Approaching the Throne of Grace as a Church

Many years ago, I had the privilege of eating lunch with my friend, Doug Hodges. Doug’s dad was the longest tenured pastor of Grace Baptist Church in Columbus, Georgia, where I had the privilege of serving for 13 years. Doug’s dad, Walter Lee Hodges, served that church for over 30 years and was responsible for putting Grace Baptist Church on the map.

I asked Doug for the secret to his dad’s success. I was expecting some great tip—a tip that somehow had eluded me in the many church growth seminars that I had attended throughout the years. Here was Doug’s answer: every Saturday night Dad met with several men at the church to pray. Those six men who prayed with dad were responsible for the souls being saved, the buildings being built, and the missionaries being sent. It was as simple as that. Walter Lee Hodges believed in the power of prayer.

In our humanistic individualism, we often feel that there must be more to ministry than this. But prayer is significant, so significant that the devil wants us to overlook it. We often minimize its significance, but we must remember that we can do plenty after we have prayed but nothing before we have prayed.

In an attempt to turn Greater Rhode Island Baptist Temple into a house of prayer, we have made several significant alterations in our church calendar this year. Permit me to share a few with you.

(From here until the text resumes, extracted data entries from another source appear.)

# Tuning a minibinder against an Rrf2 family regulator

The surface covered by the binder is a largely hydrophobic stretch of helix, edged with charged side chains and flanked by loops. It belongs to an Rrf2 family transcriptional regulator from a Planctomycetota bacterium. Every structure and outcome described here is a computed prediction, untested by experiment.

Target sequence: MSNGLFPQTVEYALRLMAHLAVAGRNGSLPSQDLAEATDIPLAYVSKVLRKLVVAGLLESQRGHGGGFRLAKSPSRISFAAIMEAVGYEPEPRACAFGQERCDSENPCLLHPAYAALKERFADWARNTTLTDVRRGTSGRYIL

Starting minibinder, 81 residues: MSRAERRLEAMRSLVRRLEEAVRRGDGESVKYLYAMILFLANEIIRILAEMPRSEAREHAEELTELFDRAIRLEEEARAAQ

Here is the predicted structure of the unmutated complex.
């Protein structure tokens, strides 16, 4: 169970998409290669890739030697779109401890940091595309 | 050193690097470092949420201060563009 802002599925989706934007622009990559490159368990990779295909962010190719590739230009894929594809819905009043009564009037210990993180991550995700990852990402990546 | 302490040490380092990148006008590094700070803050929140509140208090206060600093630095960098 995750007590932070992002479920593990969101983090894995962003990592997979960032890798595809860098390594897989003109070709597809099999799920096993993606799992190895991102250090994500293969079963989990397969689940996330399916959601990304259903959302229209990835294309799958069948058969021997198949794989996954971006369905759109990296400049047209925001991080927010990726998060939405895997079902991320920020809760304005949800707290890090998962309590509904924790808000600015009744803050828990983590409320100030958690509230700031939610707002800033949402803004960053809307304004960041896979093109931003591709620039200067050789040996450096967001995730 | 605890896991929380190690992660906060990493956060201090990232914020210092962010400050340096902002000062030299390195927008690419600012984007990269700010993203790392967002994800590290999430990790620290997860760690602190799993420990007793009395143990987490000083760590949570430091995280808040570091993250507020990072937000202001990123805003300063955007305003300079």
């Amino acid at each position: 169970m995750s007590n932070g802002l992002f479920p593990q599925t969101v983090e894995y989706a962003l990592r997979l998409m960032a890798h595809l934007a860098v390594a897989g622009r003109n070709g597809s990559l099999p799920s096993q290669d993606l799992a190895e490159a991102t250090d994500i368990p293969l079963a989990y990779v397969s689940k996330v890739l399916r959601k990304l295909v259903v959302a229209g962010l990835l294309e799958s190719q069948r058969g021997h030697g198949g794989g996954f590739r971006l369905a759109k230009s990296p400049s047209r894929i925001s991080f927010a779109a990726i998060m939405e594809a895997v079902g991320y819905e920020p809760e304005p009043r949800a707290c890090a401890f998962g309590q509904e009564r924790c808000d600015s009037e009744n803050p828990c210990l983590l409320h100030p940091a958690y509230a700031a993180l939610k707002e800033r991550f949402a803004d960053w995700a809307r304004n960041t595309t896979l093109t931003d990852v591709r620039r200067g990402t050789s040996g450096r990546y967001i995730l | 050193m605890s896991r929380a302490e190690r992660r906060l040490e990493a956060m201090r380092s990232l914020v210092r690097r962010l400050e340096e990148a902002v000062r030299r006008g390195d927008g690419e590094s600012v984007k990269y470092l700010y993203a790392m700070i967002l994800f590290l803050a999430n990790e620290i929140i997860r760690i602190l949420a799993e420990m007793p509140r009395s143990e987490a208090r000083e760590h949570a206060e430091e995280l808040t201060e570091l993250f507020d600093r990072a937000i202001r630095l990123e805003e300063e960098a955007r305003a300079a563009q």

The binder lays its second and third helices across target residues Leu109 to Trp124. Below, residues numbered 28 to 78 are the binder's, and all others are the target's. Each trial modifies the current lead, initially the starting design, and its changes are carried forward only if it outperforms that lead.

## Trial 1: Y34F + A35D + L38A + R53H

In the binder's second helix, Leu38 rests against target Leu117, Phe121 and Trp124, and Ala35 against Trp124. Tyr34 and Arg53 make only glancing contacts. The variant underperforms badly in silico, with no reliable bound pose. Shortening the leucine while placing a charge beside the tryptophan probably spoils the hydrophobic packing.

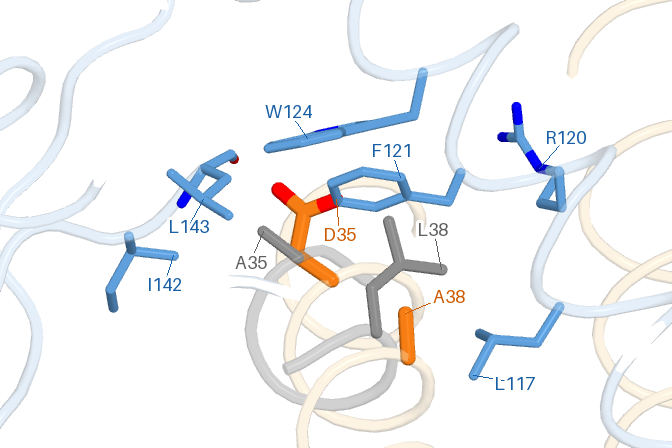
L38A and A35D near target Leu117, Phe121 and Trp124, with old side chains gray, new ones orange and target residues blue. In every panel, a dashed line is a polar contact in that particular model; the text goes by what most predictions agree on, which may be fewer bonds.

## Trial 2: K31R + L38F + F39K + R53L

1. Wednesdays will be prayer meetings. To be sure, there will be some Bible study and singing. And because we are Baptists, we will take an offering. But the emphasis will be on prayer, and our people have formed prayer groups to pray for those in our congregation who are in need.

2. We have organized volunteers into various prayer groups that will meet once a month on Saturday night to pray for our services the next day. Thus, every Saturday night there will be people around our altar asking the Holy Spirit to bring conviction to lost souls, to stir baptismal waters, and to bring additions to our assembly. We pray that our teachers, bus workers, musicians, ushers, and interpreters will be filled with the Holy Spirit and add value to those who attend the next day.

3. Every other month, we have organized men’s prayer breakfasts on Saturday morning so that our men can fellowship together over breakfast, learn some leadership principles, and bind their hearts together for this ministry in prayer.

4. We have made it possible for people to submit prayer requests through our web page and church app. Volunteers are prepared to alert our constituents to any need that requires emergency prayer support.

5. We have printed business cards that our members can distribute to authorities informing them of prayers that our congregation is offering on their behalf. We have encouraged students to schedule times with their principals and teachers, employees to schedule times with their foremen, and citizens to schedule times with their councilmen and mayors to inform them of our prayers for them. A card is left behind to remind them of our prayers.

The difference is already being felt. Our people are closer to each other and closer to the Lord as a result of these prayer times. One way to keep your church house from being a house of cards is to make it a house of prayer.